“Te pago para que
me pegues. ¡Pues no faltaba más!”.
José López Portillo, 1982
Ayer la presidenta Sheinbaum presumió que su gobierno no contrata publicidad con ciertos medios. “Hay algunos a los que no les damos. TV Azteca no recibe, Reforma tampoco, El Universal tampoco. Abiertamente lo digo”. Esta política, sin embargo, viola los “Lineamientos generales para el registro y autorización de las estrategias y programas de comunicación social”. La mandataria no puede argumentar que son producto de los gobiernos liberales que tanto odia. Se publicaron el 4 de enero de 2021 en el gobierno de López Obrador.
Los lineamientos señalan que “el otorgamiento y distribución de publicidad oficial debe realizarse bajo criterios objetivos, imparciales y transparentes que garanticen la igualdad de oportunidades”. No es el caso ahora. Los tres medios a los que no les da publicidad se cuentan entre los más importantes.
Las presiones a los medios prevalecían en los tiempos en que el PRI era el partido hegemónico. Los directores de la mayoría de los periódicos se reunían con el presidente en el “día de la libertad de prensa” para alabarlo y agradecer la “libertad” de la que gozaban. Los críticos, en cambio, eran castigados, como El Norte de Monterrey en los setenta, al que se le recortó la provisión de papel que le vendía el monopolio gubernamental PIPSA, o Proceso, al que José López Portillo le retiró la publicidad por sus críticas a la corrupción gubernamental.

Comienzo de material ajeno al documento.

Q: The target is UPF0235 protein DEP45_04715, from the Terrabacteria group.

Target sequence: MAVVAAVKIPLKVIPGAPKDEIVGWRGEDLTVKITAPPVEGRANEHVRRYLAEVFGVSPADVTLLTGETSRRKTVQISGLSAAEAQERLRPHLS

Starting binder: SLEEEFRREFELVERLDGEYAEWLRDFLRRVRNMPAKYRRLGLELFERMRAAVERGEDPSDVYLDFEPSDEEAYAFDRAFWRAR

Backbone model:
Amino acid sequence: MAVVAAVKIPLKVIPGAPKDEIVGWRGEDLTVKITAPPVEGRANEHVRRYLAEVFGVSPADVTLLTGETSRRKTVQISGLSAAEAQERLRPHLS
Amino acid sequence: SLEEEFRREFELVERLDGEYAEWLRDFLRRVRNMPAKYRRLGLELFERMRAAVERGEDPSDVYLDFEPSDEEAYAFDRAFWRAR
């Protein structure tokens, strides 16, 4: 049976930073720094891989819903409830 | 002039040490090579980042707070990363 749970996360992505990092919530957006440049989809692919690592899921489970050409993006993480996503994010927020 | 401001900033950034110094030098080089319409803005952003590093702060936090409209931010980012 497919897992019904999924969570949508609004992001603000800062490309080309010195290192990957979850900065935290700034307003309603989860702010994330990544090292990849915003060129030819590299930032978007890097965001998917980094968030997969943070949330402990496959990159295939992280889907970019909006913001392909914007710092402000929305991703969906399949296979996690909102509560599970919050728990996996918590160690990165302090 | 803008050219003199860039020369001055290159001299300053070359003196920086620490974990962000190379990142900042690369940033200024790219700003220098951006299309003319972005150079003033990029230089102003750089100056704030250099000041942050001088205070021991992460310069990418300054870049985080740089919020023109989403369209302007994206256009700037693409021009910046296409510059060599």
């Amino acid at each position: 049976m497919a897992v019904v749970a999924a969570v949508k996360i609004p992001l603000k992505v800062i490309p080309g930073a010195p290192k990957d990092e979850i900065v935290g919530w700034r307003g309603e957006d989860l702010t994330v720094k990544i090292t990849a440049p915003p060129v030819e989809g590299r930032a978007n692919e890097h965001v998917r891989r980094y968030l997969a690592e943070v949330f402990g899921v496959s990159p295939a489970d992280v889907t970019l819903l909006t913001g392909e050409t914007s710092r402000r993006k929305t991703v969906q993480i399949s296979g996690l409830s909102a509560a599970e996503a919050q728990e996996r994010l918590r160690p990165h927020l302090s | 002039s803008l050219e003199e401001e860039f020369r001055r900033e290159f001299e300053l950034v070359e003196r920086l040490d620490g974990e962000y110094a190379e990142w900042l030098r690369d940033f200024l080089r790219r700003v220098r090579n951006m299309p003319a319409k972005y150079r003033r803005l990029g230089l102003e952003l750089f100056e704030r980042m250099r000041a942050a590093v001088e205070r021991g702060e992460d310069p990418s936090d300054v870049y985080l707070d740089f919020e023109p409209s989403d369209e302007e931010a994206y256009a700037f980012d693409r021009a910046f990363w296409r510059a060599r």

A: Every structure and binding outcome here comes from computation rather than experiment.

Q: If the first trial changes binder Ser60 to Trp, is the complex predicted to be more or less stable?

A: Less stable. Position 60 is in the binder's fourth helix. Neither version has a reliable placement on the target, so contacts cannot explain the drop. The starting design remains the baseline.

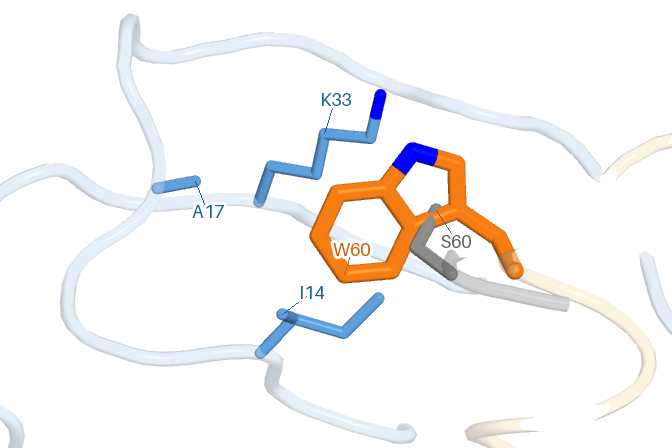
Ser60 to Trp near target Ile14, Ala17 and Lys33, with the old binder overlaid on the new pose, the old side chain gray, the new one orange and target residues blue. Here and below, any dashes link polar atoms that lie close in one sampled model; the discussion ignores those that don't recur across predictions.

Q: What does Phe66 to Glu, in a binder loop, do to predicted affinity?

El 7 de junio de 1982 López Portillo respondió a una pregunta sobre el boicot a Proceso: “¿Una empresa mercantil organizada como negocio profesional tiene derecho a que el Estado le dé publicidad para que sistemáticamente se le oponga? Esta, señores, es una relación perversa, una relación morbosa, una relación sadomasoquista que se aproxima a muchas perversidades que no menciono aquí por respeto a la audiencia. Te pago para que me pegues. ¡Pues no faltaba más!” (Carlos Monsiváis y Julio Scherer, Tiempo de saber: Prensa y poder en México”, 2003).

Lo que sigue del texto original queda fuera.